第一百六十九章耳边旧话语
后来她去母亲那儿吃饭,刚进门,母亲就看了她一眼,语气轻飘飘。
“这两天脸色不错!”
她轻笑了一下。
“睡得好!”
“是因为有人不站门口了,还是因为你心里没刺了?”
“都不是!”她坐下,接过那碗莲藕排骨汤。
“是我终于明白了,我不需要用防备证明我已经不爱了!”
母亲听着没吭声,只是慢慢地拨着碗里的排骨。
“那他现在还会来吗?”
“会!”苏蔓宁咬了一口藕片。
“但不会敲门了!”
“你不让他敲?”
“我不阻止他站门外!”她看着母亲。
“但我也没再主动关窗了!”
“你这是想让他一直站着?”
“不是!”她摇头。
“我只是……终于不再怕他站着!”
“蔓宁!”母亲放下筷子,语气认真。
“你要是还想等,就别把人留在屋檐底下淋雨!”
“我没让他淋雨!”
“可你没让他进屋!”
“妈,我不是不让他进!”她眼神一顿。
“我是还没准备好和他一起坐在同一桌饭里!”
母亲没再劝,只是伸手拍拍她的手背。
“行,那你慢慢来!”
“你心里有数就行!”
—
两天后,她去参加一次高校的开放讲座。
讲题是“情绪与艺术中的留白结构”。
讲台上她说话的声音一如既往地平稳,思路清晰,表情不多,但有足够的力量让在场的学生都认真听讲。

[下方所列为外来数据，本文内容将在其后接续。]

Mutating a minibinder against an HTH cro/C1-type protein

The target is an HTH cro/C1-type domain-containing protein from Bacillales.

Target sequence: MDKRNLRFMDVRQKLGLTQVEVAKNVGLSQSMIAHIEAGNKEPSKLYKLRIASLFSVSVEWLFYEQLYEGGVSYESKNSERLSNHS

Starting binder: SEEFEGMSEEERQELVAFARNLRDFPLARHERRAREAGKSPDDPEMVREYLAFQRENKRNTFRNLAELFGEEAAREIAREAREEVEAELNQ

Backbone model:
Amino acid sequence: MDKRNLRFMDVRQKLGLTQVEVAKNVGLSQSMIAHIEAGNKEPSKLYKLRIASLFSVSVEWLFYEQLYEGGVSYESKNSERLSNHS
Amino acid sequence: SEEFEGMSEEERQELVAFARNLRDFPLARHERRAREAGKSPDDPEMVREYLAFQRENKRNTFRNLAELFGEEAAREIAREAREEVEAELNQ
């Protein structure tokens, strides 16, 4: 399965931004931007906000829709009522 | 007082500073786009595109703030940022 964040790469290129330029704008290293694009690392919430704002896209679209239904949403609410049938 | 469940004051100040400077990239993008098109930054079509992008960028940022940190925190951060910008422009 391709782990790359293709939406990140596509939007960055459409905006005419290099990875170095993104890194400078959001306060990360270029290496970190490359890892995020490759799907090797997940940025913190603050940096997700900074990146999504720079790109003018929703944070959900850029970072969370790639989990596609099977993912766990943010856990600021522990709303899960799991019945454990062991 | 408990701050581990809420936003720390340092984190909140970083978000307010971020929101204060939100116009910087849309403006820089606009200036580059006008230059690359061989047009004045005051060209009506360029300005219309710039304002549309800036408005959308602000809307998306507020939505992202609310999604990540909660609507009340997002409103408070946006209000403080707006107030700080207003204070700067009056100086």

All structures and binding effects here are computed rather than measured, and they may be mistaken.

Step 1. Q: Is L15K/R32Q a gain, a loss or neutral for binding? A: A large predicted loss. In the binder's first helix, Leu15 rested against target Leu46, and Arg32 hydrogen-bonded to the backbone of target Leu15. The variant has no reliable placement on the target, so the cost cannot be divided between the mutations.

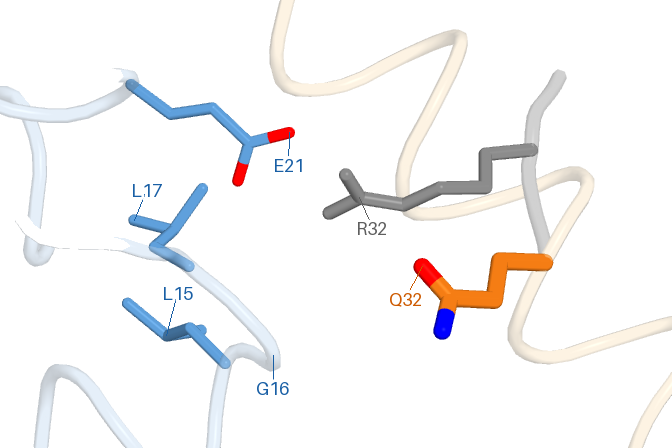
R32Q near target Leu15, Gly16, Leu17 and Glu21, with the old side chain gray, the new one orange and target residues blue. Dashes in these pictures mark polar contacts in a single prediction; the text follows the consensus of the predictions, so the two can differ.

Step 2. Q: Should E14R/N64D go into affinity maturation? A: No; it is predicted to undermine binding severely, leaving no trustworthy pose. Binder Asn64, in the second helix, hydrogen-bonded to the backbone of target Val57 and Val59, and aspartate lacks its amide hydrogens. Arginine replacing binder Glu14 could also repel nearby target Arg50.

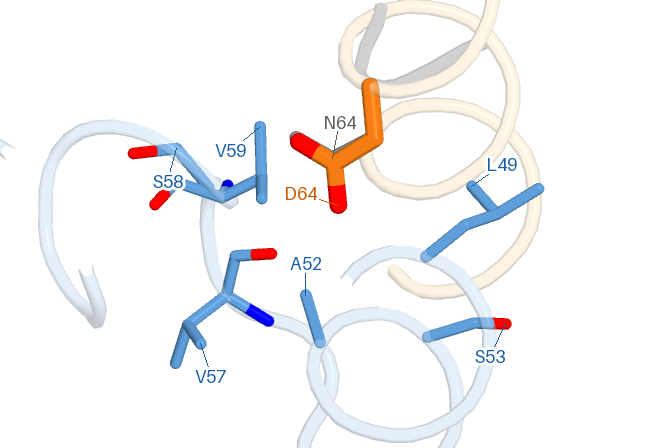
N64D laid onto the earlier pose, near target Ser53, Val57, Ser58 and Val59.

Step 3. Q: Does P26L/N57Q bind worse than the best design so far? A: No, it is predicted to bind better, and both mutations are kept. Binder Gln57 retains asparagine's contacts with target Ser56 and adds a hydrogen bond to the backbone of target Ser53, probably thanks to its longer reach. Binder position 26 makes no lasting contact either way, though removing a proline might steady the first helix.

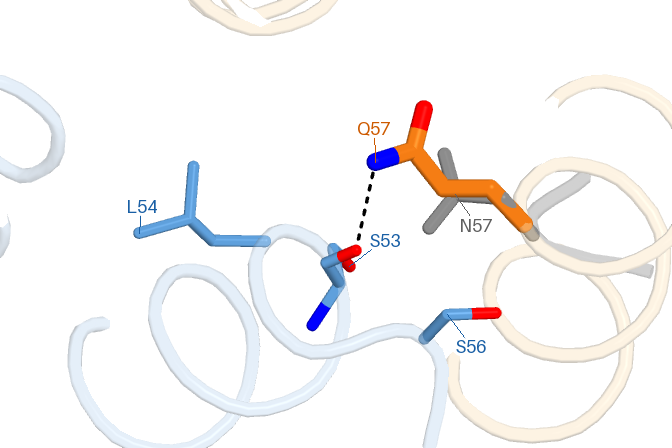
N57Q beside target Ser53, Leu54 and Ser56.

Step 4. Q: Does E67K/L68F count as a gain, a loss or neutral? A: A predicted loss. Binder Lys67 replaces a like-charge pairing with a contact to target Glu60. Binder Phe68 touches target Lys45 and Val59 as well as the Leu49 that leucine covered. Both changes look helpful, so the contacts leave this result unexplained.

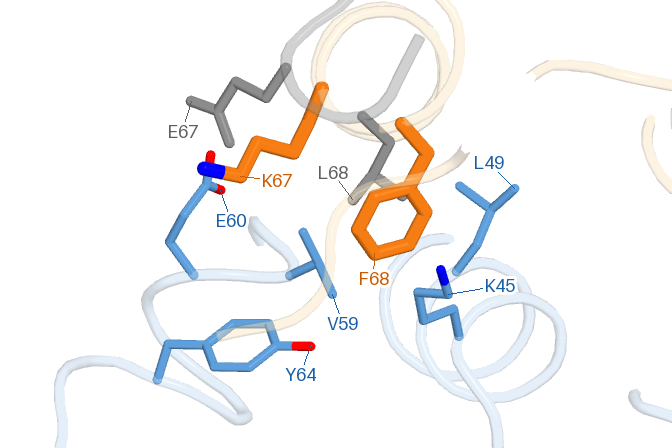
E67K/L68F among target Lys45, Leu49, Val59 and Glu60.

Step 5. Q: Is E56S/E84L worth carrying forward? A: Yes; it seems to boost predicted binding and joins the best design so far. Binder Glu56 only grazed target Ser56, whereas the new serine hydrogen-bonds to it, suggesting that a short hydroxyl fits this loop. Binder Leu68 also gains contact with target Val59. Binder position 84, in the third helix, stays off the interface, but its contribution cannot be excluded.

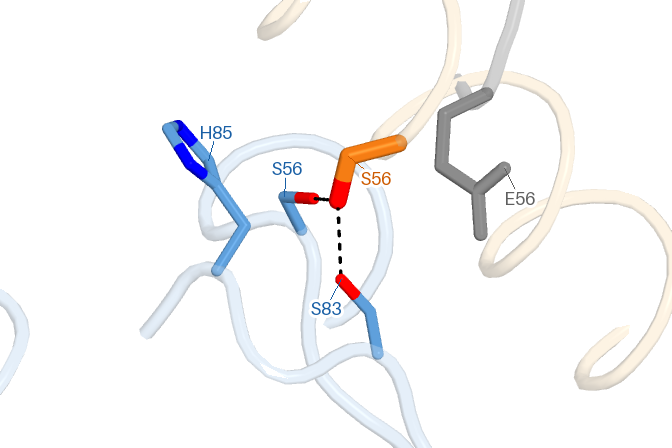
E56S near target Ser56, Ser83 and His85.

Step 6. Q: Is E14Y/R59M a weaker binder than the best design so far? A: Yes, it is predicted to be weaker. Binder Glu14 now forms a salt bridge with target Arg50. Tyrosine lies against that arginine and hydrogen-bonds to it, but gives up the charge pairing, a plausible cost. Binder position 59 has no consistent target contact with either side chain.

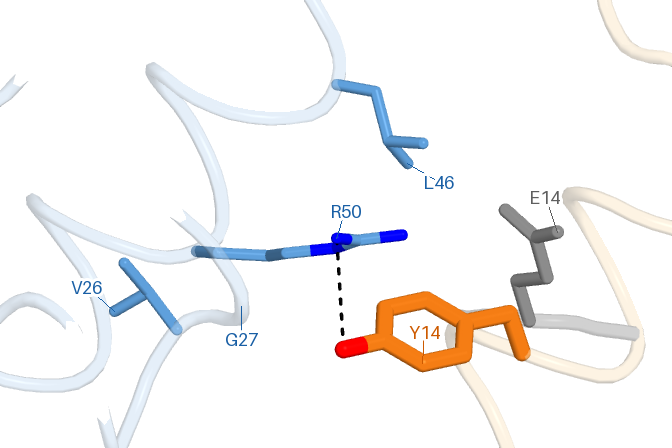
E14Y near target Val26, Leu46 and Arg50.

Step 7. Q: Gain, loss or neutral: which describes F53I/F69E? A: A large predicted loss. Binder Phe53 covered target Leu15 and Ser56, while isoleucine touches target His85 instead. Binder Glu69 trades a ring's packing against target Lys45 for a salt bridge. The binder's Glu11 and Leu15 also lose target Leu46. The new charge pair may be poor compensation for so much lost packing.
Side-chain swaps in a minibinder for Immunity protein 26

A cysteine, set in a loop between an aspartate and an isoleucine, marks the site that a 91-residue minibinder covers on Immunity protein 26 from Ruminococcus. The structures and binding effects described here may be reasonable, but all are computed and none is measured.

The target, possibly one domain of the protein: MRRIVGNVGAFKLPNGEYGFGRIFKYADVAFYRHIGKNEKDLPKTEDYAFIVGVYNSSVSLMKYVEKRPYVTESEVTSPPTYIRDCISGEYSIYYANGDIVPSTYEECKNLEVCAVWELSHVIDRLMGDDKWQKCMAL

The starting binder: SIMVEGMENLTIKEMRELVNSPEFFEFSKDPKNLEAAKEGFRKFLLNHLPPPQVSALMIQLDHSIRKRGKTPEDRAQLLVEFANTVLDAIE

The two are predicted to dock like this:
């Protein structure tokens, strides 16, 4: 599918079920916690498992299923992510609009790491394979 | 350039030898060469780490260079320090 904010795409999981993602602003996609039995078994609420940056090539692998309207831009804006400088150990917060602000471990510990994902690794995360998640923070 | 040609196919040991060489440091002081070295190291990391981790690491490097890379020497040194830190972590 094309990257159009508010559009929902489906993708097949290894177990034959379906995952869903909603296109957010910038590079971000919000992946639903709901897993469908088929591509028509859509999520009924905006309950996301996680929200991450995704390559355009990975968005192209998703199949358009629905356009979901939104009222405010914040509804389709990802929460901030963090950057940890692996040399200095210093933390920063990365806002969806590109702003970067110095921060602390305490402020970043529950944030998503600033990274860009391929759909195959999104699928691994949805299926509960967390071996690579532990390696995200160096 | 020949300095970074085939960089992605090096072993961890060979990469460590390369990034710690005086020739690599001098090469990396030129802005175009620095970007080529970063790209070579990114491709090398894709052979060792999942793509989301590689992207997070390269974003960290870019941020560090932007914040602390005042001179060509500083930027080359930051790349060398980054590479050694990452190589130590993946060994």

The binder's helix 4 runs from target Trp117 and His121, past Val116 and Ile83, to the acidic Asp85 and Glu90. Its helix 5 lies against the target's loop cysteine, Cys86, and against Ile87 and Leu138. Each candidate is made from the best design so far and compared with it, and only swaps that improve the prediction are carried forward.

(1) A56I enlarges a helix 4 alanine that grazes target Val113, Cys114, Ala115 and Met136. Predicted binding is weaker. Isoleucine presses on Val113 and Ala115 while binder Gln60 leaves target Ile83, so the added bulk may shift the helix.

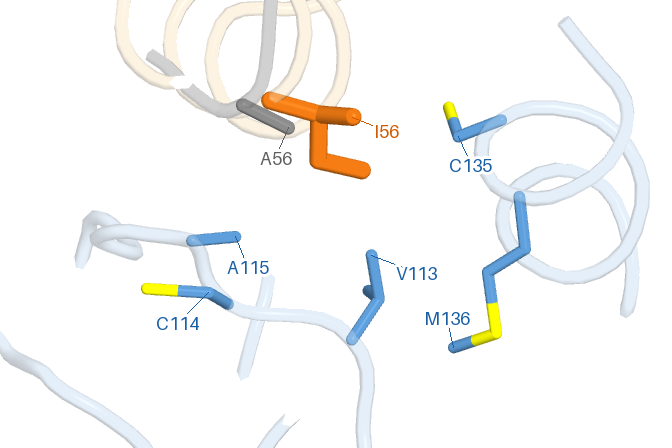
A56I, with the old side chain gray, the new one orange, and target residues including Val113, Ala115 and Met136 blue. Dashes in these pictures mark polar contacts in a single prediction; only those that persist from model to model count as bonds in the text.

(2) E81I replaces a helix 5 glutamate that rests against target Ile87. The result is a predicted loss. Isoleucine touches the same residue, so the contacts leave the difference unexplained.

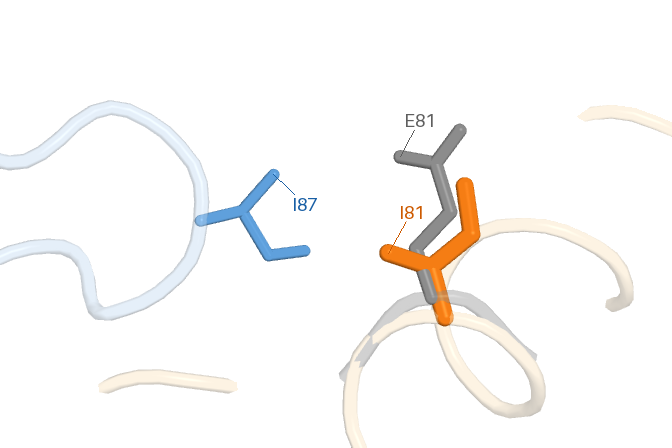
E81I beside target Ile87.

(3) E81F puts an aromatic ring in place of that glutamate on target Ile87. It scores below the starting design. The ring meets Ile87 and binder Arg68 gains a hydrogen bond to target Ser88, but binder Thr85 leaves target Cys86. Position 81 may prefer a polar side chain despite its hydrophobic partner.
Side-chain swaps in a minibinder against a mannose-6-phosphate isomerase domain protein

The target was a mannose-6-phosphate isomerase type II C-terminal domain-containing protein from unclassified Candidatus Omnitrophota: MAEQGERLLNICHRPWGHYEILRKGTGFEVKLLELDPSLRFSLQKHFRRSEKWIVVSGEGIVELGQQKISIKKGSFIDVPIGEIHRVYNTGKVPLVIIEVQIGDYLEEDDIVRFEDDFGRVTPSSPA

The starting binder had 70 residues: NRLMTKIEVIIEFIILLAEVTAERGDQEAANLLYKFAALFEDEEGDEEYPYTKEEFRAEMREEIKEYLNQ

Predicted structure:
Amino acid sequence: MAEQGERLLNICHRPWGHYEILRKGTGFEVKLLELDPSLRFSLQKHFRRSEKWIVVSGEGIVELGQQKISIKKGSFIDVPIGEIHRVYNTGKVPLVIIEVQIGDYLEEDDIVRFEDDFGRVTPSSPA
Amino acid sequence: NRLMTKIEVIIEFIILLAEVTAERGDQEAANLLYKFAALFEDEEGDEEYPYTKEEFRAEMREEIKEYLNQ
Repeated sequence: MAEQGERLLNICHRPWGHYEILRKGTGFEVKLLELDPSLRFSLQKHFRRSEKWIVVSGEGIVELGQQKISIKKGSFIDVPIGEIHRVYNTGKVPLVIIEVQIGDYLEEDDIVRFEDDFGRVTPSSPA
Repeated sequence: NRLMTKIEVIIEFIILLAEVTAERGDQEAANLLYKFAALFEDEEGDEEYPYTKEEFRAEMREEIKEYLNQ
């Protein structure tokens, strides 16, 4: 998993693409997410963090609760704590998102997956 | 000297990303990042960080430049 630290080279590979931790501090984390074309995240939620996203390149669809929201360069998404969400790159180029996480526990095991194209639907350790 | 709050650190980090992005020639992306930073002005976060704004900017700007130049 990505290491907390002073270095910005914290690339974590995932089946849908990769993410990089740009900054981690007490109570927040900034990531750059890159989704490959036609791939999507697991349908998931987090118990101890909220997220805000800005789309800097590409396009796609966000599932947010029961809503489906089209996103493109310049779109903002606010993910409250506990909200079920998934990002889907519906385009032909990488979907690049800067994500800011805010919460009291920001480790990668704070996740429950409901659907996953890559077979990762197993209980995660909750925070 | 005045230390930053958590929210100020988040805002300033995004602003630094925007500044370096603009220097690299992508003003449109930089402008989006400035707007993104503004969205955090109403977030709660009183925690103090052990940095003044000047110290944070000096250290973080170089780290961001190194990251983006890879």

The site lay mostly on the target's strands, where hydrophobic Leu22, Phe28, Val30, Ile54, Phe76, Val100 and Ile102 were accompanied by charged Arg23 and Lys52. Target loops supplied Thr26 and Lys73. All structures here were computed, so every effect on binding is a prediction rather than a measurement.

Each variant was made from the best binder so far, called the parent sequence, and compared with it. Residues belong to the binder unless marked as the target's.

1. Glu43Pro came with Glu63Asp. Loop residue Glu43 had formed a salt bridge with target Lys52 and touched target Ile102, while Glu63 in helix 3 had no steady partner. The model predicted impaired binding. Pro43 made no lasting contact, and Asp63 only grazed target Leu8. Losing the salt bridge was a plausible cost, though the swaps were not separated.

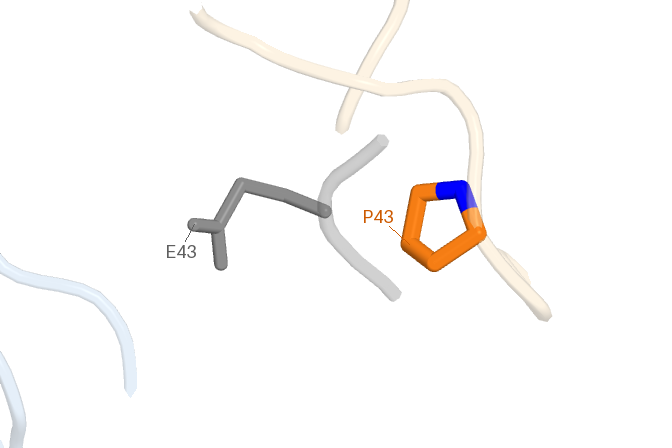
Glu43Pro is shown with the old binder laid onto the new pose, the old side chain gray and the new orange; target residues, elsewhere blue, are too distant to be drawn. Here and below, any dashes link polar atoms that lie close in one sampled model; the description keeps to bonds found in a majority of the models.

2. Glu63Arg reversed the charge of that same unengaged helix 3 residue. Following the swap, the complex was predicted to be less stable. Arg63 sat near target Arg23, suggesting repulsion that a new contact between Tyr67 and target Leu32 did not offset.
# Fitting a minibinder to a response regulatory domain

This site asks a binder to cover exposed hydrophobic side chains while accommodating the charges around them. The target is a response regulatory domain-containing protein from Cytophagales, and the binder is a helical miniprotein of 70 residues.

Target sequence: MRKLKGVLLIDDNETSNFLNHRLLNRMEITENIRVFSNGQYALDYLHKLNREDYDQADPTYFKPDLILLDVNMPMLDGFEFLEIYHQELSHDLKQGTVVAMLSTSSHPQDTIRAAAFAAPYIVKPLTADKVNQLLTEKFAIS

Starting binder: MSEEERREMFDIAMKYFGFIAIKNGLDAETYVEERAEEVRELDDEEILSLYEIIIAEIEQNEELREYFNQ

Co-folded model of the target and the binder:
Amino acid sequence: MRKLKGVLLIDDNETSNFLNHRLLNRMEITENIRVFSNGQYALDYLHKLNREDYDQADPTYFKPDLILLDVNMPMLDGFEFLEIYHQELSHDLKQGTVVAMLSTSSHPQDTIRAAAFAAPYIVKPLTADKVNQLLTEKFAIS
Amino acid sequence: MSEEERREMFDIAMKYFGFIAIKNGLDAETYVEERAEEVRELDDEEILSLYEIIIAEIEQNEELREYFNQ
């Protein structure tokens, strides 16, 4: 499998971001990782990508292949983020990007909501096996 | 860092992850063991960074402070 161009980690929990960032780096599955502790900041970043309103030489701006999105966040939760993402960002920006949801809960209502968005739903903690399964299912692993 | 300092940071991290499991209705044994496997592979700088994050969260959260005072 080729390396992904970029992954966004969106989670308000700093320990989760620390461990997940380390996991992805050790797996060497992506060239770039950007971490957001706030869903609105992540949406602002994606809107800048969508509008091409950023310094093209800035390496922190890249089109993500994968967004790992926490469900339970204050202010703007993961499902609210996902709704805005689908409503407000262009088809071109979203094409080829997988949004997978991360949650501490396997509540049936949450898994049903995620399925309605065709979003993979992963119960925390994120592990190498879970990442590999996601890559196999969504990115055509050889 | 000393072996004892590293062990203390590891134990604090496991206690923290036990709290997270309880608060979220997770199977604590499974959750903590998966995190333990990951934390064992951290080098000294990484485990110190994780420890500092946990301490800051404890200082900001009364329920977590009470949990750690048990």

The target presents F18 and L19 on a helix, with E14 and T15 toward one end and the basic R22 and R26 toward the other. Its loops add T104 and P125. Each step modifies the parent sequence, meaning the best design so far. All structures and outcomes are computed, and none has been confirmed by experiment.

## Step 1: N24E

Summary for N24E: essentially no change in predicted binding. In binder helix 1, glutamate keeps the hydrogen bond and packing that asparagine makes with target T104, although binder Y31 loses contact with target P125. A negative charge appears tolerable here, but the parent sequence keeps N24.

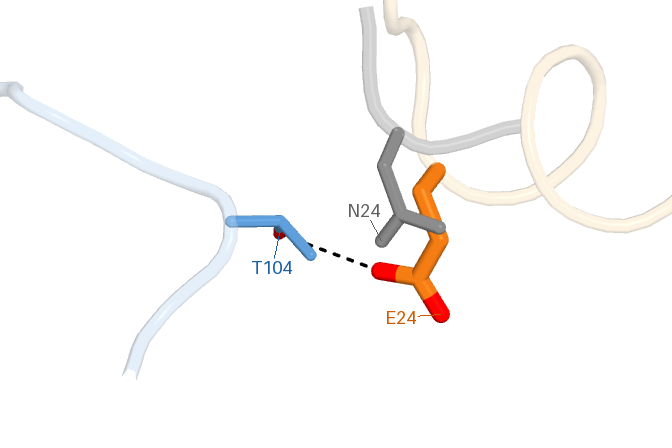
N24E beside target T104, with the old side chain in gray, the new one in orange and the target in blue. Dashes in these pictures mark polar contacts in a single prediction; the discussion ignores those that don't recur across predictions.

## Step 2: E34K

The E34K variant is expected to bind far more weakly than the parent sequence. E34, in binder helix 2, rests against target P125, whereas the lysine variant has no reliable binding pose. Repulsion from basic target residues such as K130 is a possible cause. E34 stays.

结束后,她在后台收拾资料,一位学生走过来,递给她一张便签纸。
“苏老师,这是有位听众让我转交给您的!”
她打开来看,字迹她一眼就认了出来。
【我今天第一次坐在你讲座最后一排。
你还是像从前一样,说话不快不慢,可我忽然发现,我已经不是那个听不懂你的人了!】
【谢谢你今天讲了那句:‘不是所有情绪都需要被填满!’】
【我知道你说的不是我,但我愿意做那个……不再让你去填的空!】
她看完之后,没有折起那张便签,而是把它夹进了今天用的讲稿里。
讲稿上,她写的主标题是:留白,不是疏离,而是自我修复之后的选择。